(Records supplied begins)
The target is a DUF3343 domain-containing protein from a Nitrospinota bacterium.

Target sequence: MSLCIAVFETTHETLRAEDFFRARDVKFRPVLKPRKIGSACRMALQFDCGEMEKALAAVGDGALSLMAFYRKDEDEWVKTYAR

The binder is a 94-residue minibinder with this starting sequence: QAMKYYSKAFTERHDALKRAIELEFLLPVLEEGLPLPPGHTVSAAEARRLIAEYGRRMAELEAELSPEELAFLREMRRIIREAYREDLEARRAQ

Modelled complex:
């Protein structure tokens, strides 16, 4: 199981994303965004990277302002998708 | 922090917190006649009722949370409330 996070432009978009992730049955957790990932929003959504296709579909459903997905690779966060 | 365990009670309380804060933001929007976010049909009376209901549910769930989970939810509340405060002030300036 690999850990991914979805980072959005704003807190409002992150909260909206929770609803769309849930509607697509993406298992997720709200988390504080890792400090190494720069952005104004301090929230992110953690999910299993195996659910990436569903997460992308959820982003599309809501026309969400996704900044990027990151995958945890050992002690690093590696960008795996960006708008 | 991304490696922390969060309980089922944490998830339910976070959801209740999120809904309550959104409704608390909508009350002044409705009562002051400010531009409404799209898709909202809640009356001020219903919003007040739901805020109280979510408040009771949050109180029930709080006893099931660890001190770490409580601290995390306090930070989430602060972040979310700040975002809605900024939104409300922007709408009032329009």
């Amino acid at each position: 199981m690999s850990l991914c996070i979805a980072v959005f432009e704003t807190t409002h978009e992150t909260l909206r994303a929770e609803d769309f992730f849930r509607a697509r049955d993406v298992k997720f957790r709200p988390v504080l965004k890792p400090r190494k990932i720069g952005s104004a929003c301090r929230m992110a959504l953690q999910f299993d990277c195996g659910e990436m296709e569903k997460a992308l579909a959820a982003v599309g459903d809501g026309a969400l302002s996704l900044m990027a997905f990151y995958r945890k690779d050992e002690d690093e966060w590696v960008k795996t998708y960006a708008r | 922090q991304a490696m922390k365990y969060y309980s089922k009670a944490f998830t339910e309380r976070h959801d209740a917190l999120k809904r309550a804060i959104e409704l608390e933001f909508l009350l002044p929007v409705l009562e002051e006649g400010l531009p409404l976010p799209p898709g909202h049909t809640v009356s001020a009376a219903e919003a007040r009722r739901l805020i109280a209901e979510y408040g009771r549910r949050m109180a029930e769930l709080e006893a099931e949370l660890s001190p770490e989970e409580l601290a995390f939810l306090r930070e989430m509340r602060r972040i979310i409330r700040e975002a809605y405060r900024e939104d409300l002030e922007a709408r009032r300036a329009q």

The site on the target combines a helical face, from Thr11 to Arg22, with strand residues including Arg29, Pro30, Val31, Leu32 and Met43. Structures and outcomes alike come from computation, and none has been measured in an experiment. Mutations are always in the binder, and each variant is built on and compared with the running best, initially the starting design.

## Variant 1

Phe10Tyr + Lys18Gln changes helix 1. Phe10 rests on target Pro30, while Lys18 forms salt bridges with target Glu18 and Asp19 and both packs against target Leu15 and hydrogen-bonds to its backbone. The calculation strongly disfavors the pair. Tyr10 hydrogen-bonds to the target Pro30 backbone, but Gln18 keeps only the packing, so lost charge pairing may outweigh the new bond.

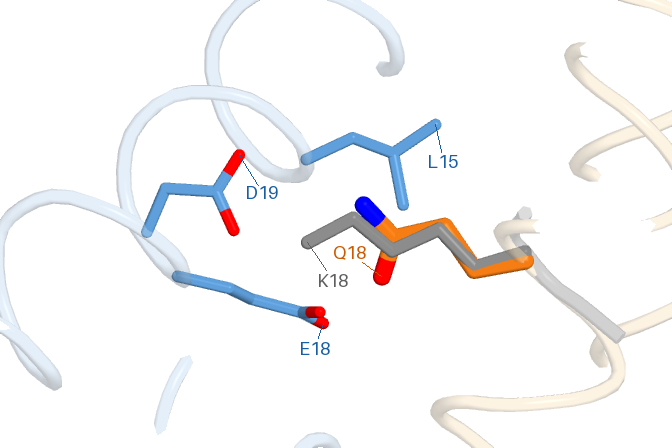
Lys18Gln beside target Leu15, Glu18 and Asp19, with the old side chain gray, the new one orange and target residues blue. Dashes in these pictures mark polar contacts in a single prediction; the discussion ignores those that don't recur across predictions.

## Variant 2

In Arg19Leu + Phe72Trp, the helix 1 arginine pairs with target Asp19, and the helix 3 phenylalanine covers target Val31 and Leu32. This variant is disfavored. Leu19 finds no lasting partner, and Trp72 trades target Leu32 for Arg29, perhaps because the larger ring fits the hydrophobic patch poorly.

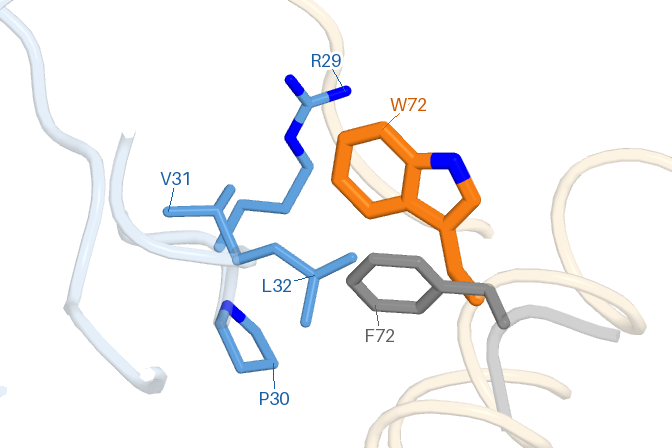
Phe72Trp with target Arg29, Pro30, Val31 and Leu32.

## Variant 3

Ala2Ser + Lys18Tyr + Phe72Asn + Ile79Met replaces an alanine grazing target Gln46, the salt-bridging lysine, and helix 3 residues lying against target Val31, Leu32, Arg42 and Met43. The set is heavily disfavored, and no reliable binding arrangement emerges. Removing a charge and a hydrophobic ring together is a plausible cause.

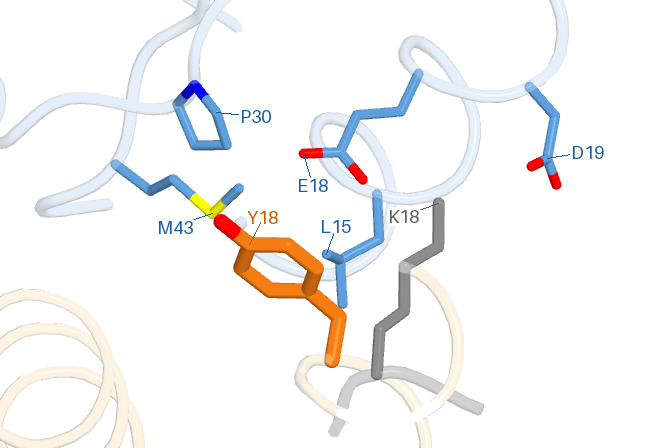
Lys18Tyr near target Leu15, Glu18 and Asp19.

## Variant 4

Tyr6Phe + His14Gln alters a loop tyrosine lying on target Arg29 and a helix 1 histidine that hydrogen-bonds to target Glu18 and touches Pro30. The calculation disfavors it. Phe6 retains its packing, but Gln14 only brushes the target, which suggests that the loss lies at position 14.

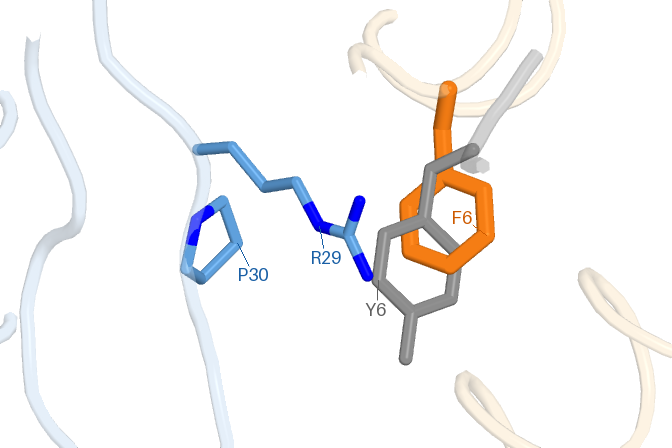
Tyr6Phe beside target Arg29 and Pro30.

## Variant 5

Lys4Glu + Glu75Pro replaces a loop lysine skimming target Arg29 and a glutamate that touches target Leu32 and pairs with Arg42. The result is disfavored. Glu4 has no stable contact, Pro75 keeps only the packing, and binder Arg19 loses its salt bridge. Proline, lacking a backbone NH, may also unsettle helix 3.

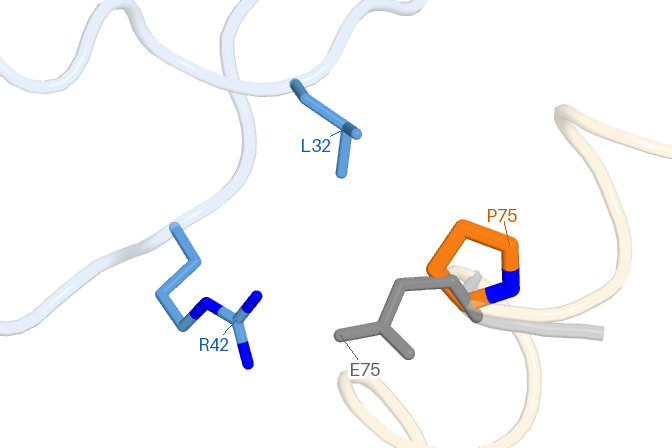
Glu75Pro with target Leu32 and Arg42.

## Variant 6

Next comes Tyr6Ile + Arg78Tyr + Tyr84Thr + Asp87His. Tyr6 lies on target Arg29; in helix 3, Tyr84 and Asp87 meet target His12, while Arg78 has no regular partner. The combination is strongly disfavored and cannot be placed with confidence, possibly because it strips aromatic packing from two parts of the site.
(Records supplied ends)
■ Task to complete ■
The answer consists of the records repeated exactly, without any images.

■ Your response ■
The target is a DUF3343 domain-containing protein from a Nitrospinota bacterium.

Target sequence: MSLCIAVFETTHETLRAEDFFRARDVKFRPVLKPRKIGSACRMALQFDCGEMEKALAAVGDGALSLMAFYRKDEDEWVKTYAR

The binder is a 94-residue minibinder with this starting sequence: QAMKYYSKAFTERHDALKRAIELEFLLPVLEEGLPLPPGHTVSAAEARRLIAEYGRRMAELEAELSPEELAFLREMRRIIREAYREDLEARRAQ

Modelled complex:
């Protein structure tokens, strides 16, 4: 199981994303965004990277302002998708 | 922090917190006649009722949370409330 996070432009978009992730049955957790990932929003959504296709579909459903997905690779966060 | 365990009670309380804060933001929007976010049909009376209901549910769930989970939810509340405060002030300036 690999850990991914979805980072959005704003807190409002992150909260909206929770609803769309849930509607697509993406298992997720709200988390504080890792400090190494720069952005104004301090929230992110953690999910299993195996659910990436569903997460992308959820982003599309809501026309969400996704900044990027990151995958945890050992002690690093590696960008795996960006708008 | 991304490696922390969060309980089922944490998830339910976070959801209740999120809904309550959104409704608390909508009350002044409705009562002051400010531009409404799209898709909202809640009356001020219903919003007040739901805020109280979510408040009771949050109180029930709080006893099931660890001190770490409580601290995390306090930070989430602060972040979310700040975002809605900024939104409300922007709408009032329009």
């Amino acid at each position: 199981m690999s850990l991914c996070i979805a980072v959005f432009e704003t807190t409002h978009e992150t909260l909206r994303a929770e609803d769309f992730f849930r509607a697509r049955d993406v298992k997720f957790r709200p988390v504080l965004k890792p400090r190494k990932i720069g952005s104004a929003c301090r929230m992110a959504l953690q999910f299993d990277c195996g659910e990436m296709e569903k997460a992308l579909a959820a982003v599309g459903d809501g026309a969400l302002s996704l900044m990027a997905f990151y995958r945890k690779d050992e002690d690093e966060w590696v960008k795996t998708y960006a708008r | 922090q991304a490696m922390k365990y969060y309980s089922k009670a944490f998830t339910e309380r976070h959801d209740a917190l999120k809904r309550a804060i959104e409704l608390e933001f909508l009350l002044p929007v409705l009562e002051e006649g400010l531009p409404l976010p799209p898709g909202h049909t809640v009356s001020a009376a219903e919003a007040r009722r739901l805020i109280a209901e979510y408040g009771r549910r949050m109180a029930e769930l709080e006893a099931e949370l660890s001190p770490e989970e409580l601290a995390f939810l306090r930070e989430m509340r602060r972040i979310i409330r700040e975002a809605y405060r900024e939104d409300l002030e922007a709408r009032r300036a329009q």

The site on the target combines a helical face, from Thr11 to Arg22, with strand residues including Arg29, Pro30, Val31, Leu32 and Met43. Structures and outcomes alike come from computation, and none has been measured in an experiment. Mutations are always in the binder, and each variant is built on and compared with the running best, initially the starting design.

## Variant 1

Phe10Tyr + Lys18Gln changes helix 1. Phe10 rests on target Pro30, while Lys18 forms salt bridges with target Glu18 and Asp19 and both packs against target Leu15 and hydrogen-bonds to its backbone. The calculation strongly disfavors the pair. Tyr10 hydrogen-bonds to the target Pro30 backbone, but Gln18 keeps only the packing, so lost charge pairing may outweigh the new bond.

Lys18Gln beside target Leu15, Glu18 and Asp19, with the old side chain gray, the new one orange and target residues blue. Dashes in these pictures mark polar contacts in a single prediction; the discussion ignores those that don't recur across predictions.

## Variant 2

In Arg19Leu + Phe72Trp, the helix 1 arginine pairs with target Asp19, and the helix 3 phenylalanine covers target Val31 and Leu32. This variant is disfavored. Leu19 finds no lasting partner, and Trp72 trades target Leu32 for Arg29, perhaps because the larger ring fits the hydrophobic patch poorly.

Phe72Trp with target Arg29, Pro30, Val31 and Leu32.

## Variant 3

Ala2Ser + Lys18Tyr + Phe72Asn + Ile79Met replaces an alanine grazing target Gln46, the salt-bridging lysine, and helix 3 residues lying against target Val31, Leu32, Arg42 and Met43. The set is heavily disfavored, and no reliable binding arrangement emerges. Removing a charge and a hydrophobic ring together is a plausible cause.

Lys18Tyr near target Leu15, Glu18 and Asp19.

## Variant 4

Tyr6Phe + His14Gln alters a loop tyrosine lying on target Arg29 and a helix 1 histidine that hydrogen-bonds to target Glu18 and touches Pro30. The calculation disfavors it. Phe6 retains its packing, but Gln14 only brushes the target, which suggests that the loss lies at position 14.

Tyr6Phe beside target Arg29 and Pro30.

## Variant 5

Lys4Glu + Glu75Pro replaces a loop lysine skimming target Arg29 and a glutamate that touches target Leu32 and pairs with Arg42. The result is disfavored. Glu4 has no stable contact, Pro75 keeps only the packing, and binder Arg19 loses its salt bridge. Proline, lacking a backbone NH, may also unsettle helix 3.

Glu75Pro with target Leu32 and Arg42.

## Variant 6

Next comes Tyr6Ile + Arg78Tyr + Tyr84Thr + Asp87His. Tyr6 lies on target Arg29; in helix 3, Tyr84 and Asp87 meet target His12, while Arg78 has no regular partner. The combination is strongly disfavored and cannot be placed with confidence, possibly because it strips aromatic packing from two parts of the site.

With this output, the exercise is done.